This Turkish delight-like sweet was invented in my home town. As a child I would pass by mithai (sweetmeat) shops and look longingly at the many vibrant, colourful sweets on offer. There was one sweet that always caught my eye – orange, green or pink chewy, rubber-like shiny halva cut into neat squares and topped with nuts and pumpkin seeds. Magical.
- 50 g (1¾ oz/½ cup) cornflour (cornstarch)
- 590 ml (20 fl oz/2½ cups) water
- ¼ tsp pink gel food colour
- 2 tbsp ghee, plus extra for greasing
- 1½ tbsp chopped cashews
- 1 tbsp pumpkin seeds
- 300 g (10½ oz/1½ cups) caster (superfine) sugar
- 3–4 cardamom pods, seeds removed and ground
- 1 tbsp dried rose petals, to decorate
- 1 tbsp slivered pistachios, to decorate
- 1 tbsp raisins, to decorate
Oven temperatures are for conventional; if using fan-forced (convection), reduce the temperature by 20˚C. | We use Australian tablespoons and cups: 1 teaspoon equals 5 ml; 1 tablespoon equals 20 ml; 1 cup equals 250 ml. | All herbs are fresh (unless specified) and cups are lightly packed. | All vegetables are medium size and peeled, unless specified. | All eggs are 55-60 g, unless specified.
Cooling time: 1 hour
Place the cornflour in a bowl, add 350ml/12 fl oz/1½ cups water and mix until smooth. Add the food colour, stir and mix well, then set aside.
Grease a large plate with ghee and set aside.
Heat 1 tablespoon of the ghee in a wok-style pan over a medium heat, add the cashews and pumpkin seeds and roast for 30 seconds, or until golden brown. Set aside.
In the same pan, add the sugar and 240ml/8 fl oz/1 cup water and heat over a medium heat to allow the sugar to dissolve. Slowly add the cornflour mixture, stirring constantly. Now turn the heat down very low and keep stirring, the mixture will start turning glossy and coming together. It will thicken slowly, but don’t stop stirring otherwise lumps will form. Now add the remaining ghee and the ground cardamom and mix well.

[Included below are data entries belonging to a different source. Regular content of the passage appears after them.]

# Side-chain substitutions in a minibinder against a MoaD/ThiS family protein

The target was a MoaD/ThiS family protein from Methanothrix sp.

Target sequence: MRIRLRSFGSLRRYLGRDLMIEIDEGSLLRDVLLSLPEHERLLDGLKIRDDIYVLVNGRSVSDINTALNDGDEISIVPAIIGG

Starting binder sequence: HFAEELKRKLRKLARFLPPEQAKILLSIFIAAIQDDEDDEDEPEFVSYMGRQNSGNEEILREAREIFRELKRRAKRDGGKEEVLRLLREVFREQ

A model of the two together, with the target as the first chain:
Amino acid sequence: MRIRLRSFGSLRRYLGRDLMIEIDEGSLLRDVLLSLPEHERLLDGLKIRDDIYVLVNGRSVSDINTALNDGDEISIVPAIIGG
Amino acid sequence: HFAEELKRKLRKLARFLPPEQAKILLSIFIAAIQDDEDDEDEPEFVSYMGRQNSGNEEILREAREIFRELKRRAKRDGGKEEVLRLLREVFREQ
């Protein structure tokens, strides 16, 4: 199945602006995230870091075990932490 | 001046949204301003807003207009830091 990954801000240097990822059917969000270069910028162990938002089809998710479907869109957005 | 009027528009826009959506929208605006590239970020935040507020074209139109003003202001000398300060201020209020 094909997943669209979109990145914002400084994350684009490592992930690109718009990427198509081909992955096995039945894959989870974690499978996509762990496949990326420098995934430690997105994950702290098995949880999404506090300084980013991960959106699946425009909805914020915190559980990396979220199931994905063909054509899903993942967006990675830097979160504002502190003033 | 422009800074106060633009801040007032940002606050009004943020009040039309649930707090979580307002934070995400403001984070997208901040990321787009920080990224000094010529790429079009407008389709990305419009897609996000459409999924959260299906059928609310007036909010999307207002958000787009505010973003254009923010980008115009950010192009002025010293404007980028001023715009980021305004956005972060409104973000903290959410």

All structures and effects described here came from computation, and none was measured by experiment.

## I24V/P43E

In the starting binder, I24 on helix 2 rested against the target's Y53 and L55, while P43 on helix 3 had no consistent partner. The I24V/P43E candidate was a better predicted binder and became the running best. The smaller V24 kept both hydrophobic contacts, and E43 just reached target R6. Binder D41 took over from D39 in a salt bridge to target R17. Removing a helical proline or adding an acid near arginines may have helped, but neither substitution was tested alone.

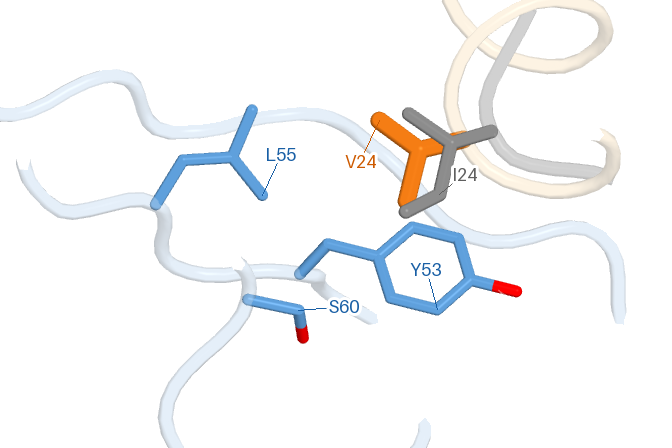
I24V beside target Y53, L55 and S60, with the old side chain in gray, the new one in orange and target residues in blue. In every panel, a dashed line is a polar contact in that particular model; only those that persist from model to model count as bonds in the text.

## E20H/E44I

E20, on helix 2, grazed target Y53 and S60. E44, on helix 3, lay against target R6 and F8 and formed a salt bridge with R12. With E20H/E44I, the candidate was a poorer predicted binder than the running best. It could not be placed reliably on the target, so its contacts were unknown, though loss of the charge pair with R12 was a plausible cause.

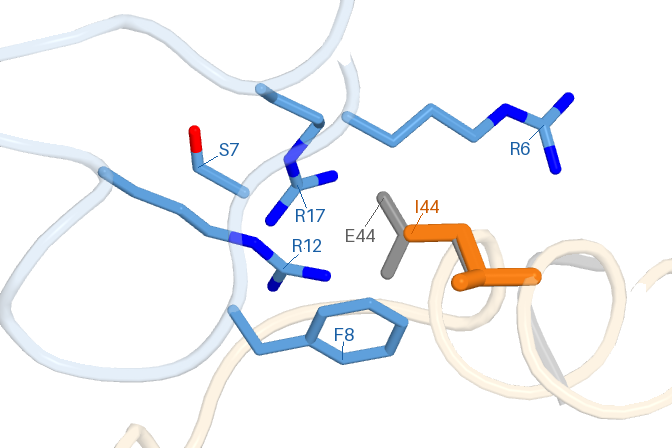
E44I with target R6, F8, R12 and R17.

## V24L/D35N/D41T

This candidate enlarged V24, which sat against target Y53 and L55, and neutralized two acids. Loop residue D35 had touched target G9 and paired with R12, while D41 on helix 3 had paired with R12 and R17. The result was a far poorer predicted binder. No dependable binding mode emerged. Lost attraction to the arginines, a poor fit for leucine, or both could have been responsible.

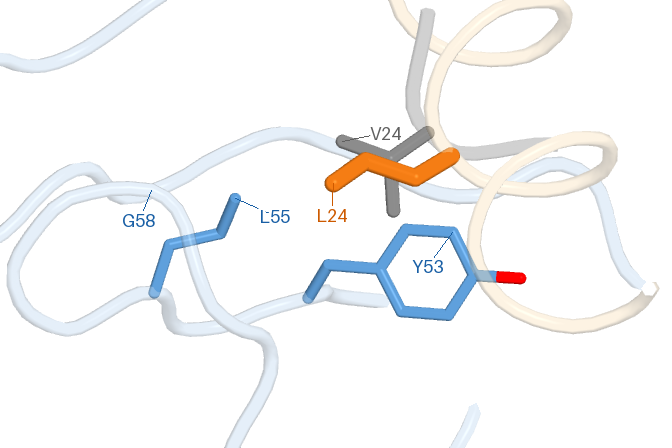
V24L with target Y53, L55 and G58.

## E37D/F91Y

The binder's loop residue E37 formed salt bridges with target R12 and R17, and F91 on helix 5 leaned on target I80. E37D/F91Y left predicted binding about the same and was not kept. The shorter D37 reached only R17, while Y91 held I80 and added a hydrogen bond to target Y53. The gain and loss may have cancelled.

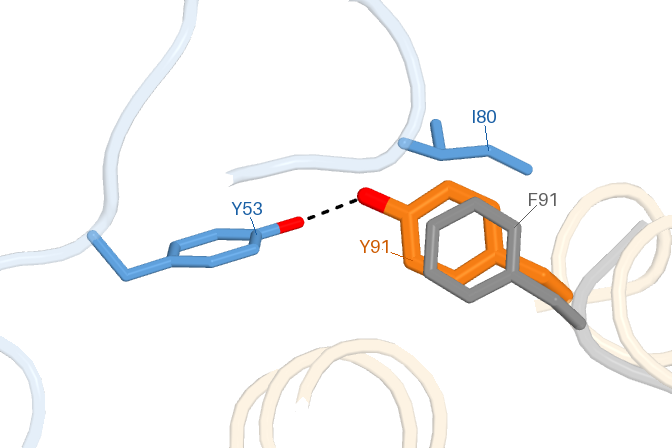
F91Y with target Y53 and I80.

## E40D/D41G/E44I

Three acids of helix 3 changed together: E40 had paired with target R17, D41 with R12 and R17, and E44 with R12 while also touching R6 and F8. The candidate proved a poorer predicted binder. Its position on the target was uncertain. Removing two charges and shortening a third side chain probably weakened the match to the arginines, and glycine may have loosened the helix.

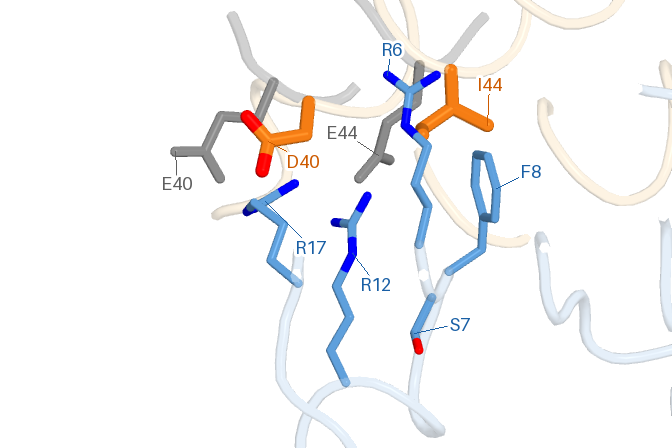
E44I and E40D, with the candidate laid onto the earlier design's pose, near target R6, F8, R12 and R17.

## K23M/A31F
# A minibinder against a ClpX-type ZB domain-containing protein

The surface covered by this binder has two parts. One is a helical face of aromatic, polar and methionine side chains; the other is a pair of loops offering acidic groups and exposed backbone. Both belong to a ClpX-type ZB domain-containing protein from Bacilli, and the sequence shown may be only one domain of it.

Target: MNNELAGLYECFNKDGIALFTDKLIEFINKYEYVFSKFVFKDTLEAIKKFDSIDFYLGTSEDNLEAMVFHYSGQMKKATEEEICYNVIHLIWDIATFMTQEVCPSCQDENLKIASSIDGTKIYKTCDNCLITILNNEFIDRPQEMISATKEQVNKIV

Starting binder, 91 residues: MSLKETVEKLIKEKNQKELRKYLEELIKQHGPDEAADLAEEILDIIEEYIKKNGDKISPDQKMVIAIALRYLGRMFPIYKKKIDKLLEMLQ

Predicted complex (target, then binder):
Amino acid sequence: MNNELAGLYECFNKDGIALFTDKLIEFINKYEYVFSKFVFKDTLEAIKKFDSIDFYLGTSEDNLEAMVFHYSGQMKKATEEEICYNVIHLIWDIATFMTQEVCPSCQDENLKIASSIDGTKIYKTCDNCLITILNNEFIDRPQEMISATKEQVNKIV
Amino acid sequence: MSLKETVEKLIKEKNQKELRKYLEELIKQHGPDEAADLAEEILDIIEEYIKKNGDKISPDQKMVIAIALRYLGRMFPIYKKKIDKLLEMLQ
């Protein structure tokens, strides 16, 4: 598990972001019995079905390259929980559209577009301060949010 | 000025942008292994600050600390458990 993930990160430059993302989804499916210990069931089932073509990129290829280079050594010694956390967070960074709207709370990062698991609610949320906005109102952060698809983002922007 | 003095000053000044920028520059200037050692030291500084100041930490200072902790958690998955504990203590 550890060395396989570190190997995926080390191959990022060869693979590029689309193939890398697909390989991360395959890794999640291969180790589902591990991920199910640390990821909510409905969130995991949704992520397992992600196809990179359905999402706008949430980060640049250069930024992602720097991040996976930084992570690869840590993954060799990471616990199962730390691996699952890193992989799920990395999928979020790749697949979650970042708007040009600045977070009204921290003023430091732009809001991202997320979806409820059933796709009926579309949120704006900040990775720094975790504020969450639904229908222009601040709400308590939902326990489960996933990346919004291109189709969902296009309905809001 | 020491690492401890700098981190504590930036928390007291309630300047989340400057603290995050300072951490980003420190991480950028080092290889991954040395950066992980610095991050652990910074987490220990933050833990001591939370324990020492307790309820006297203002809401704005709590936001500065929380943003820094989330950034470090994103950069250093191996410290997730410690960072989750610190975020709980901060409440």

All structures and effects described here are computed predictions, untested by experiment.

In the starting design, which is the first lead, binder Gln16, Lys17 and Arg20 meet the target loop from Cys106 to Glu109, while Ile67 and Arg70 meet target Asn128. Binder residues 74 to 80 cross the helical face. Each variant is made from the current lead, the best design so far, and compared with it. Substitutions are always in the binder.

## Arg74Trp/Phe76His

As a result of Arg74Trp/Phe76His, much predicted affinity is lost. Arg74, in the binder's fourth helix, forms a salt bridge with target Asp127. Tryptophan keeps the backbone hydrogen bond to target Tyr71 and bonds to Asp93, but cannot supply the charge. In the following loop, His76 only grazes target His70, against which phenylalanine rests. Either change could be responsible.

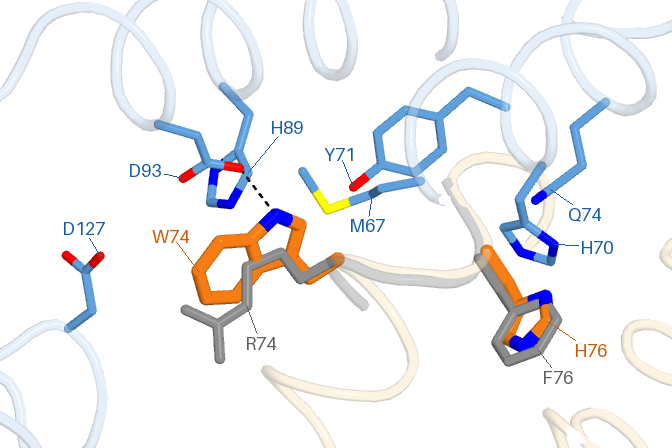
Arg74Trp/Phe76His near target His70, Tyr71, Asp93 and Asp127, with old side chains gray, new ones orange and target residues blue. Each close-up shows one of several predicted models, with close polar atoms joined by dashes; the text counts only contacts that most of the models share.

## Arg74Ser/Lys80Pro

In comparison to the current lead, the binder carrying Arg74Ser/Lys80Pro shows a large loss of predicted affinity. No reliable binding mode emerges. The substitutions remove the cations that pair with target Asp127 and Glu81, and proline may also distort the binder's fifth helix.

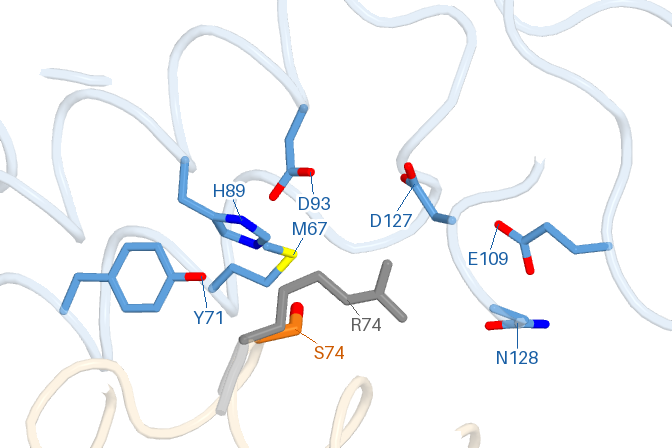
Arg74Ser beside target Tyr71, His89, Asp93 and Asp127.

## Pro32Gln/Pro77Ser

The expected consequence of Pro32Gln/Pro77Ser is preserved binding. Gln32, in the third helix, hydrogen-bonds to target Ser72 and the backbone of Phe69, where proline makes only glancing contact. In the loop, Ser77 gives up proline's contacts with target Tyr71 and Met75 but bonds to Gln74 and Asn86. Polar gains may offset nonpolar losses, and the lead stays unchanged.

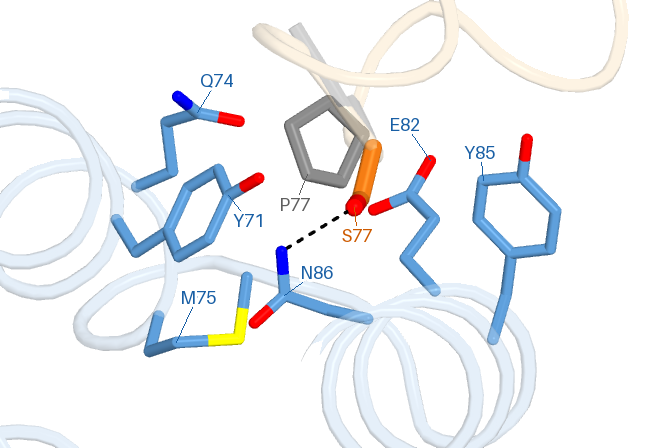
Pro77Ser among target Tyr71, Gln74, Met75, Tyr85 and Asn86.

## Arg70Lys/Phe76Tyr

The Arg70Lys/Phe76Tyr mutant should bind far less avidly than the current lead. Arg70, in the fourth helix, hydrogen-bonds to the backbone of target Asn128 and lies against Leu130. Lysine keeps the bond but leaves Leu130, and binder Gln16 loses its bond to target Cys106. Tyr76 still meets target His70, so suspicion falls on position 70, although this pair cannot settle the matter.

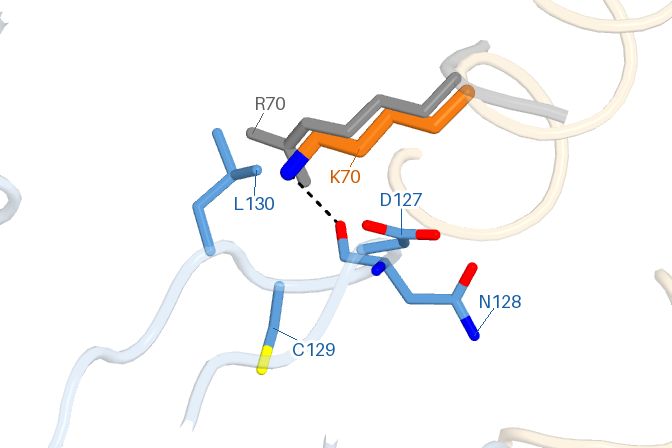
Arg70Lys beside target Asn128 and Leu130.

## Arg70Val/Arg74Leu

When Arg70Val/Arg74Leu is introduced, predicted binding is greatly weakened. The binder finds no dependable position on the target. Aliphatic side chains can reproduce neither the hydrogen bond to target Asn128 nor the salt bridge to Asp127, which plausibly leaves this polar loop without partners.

The mixture should be very thick by now. When the halva starts to leave the
sides of the pan and becomes very shiny, add the roasted nuts and seeds. Turn off the heat and stir. The ghee should start coming to the surface. Transfer the mixture to the greased plate and level it with the back of a spoon.
Allow to cool for at least 1 hour before cutting it into squares and decorating with rose petals, pistachios and raisins.